Entropy-Minimizing Diffeomorphisms on a $G_2$-Manifold
Ollie Thakar
TL;DR
The paper exhibits infinitely many entropy-positive diffeomorphisms on a Joyce G_2-manifold M that minimize topological entropy in their homotopy class, and proves these maps act freely on a connected component of the Teichmüller space of torsion-free G_2-structures. Building on Farb–Looijenga’s strategy for K3 surfaces, the authors construct explicit f_T from SL(3,Z) times Z/2, analyze entropy via the spectral data of T, and verify the Yomdin bound is sharp in this setting.

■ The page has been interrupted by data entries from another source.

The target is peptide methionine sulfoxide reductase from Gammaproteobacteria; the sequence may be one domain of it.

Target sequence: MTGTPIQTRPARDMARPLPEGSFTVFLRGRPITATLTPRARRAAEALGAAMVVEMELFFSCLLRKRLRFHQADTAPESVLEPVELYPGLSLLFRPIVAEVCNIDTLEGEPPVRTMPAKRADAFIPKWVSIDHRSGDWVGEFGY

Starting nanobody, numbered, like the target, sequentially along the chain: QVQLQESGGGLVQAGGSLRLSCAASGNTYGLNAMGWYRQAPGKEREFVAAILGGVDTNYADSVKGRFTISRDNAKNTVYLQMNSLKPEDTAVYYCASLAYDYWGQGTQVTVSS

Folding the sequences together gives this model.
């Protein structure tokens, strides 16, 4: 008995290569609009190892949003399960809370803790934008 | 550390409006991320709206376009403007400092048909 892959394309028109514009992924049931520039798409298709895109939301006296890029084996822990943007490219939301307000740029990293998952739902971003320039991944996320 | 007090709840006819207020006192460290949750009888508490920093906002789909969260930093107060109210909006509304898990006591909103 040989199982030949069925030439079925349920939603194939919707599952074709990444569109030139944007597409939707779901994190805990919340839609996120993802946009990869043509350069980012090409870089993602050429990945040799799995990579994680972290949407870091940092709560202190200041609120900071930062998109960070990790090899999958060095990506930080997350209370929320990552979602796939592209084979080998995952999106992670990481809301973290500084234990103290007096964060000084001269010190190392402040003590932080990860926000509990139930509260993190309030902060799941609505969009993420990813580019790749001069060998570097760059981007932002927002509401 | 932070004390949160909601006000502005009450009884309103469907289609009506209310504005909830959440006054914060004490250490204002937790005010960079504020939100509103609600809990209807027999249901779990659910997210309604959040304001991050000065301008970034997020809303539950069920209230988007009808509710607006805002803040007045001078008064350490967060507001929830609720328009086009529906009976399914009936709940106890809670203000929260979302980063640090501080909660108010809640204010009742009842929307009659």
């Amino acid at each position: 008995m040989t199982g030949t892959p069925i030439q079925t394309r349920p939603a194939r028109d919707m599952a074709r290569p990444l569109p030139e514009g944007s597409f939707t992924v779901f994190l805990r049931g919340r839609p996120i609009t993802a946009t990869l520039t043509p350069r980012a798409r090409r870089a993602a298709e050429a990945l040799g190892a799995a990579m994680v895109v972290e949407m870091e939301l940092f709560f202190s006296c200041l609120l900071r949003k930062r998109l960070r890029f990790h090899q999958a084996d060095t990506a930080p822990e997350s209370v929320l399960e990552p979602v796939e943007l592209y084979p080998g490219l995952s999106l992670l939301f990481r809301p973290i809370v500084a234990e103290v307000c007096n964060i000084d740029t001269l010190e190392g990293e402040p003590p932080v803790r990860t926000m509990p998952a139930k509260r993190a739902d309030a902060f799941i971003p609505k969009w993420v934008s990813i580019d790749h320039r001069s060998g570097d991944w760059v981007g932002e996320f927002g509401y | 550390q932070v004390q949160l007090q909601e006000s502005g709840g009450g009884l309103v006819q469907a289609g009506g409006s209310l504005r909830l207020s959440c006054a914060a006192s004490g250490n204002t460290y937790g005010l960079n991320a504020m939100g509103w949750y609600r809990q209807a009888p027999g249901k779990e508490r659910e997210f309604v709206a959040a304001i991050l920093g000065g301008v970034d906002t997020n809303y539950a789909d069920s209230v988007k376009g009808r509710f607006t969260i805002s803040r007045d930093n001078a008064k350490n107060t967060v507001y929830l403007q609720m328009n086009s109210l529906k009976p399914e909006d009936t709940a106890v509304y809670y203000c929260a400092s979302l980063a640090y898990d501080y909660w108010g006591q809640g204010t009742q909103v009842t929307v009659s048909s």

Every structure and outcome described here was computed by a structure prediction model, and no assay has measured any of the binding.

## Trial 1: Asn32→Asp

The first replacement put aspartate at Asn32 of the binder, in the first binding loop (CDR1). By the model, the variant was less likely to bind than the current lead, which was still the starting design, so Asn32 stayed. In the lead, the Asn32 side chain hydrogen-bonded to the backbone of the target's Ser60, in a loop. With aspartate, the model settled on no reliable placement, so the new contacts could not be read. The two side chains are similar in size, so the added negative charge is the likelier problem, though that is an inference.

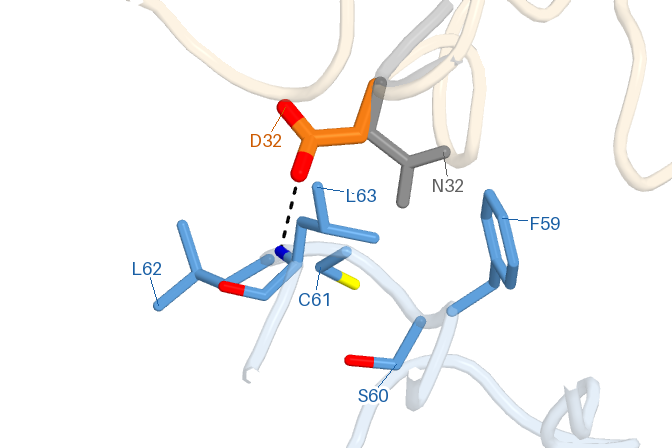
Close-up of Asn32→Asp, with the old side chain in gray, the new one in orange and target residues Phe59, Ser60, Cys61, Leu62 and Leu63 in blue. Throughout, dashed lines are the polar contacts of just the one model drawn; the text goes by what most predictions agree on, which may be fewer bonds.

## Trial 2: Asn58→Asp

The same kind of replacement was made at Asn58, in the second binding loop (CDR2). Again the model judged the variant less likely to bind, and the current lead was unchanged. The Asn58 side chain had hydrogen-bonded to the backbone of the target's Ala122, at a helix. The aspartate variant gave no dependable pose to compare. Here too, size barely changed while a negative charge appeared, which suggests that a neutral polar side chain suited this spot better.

They further develop a global deformation theory for G_2-structures, showing a continuous path in the torsion-free moduli space from φ to f^*φ using Joyce’s gluing approach and a families gluing theorem of Crowley–Goette–Hertl. Finally, they discuss a local and global framework for dynamics on G_2-manifolds, including a Verbitsky-type operator, harmonic form decompositions, and a key result restricting dynamics by showing that any Q-preserving diffeomorphism is an isometry, thus finite in irreducible closed G_2 cases, with open questions about broader realizability.
Abstract
In this paper, we construct infinitely many diffeomorphisms of a Joyce manifold $M$ which achieve Yomdin's homological lower bound for topological entropy, imitating a recent construction of Farb-Looijenga for K3 surfaces. Moreover, following a recent paper by Crowley-Goette-Hertl, we show these diffeomorphisms act freely on a connected component of the Teichmüller space of $G_2$-metrics on $M$. We also discuss a putative analogy between dynamics on a $G_2$-manifold and that of an algebraic surface, and prove a theorem about its limitations.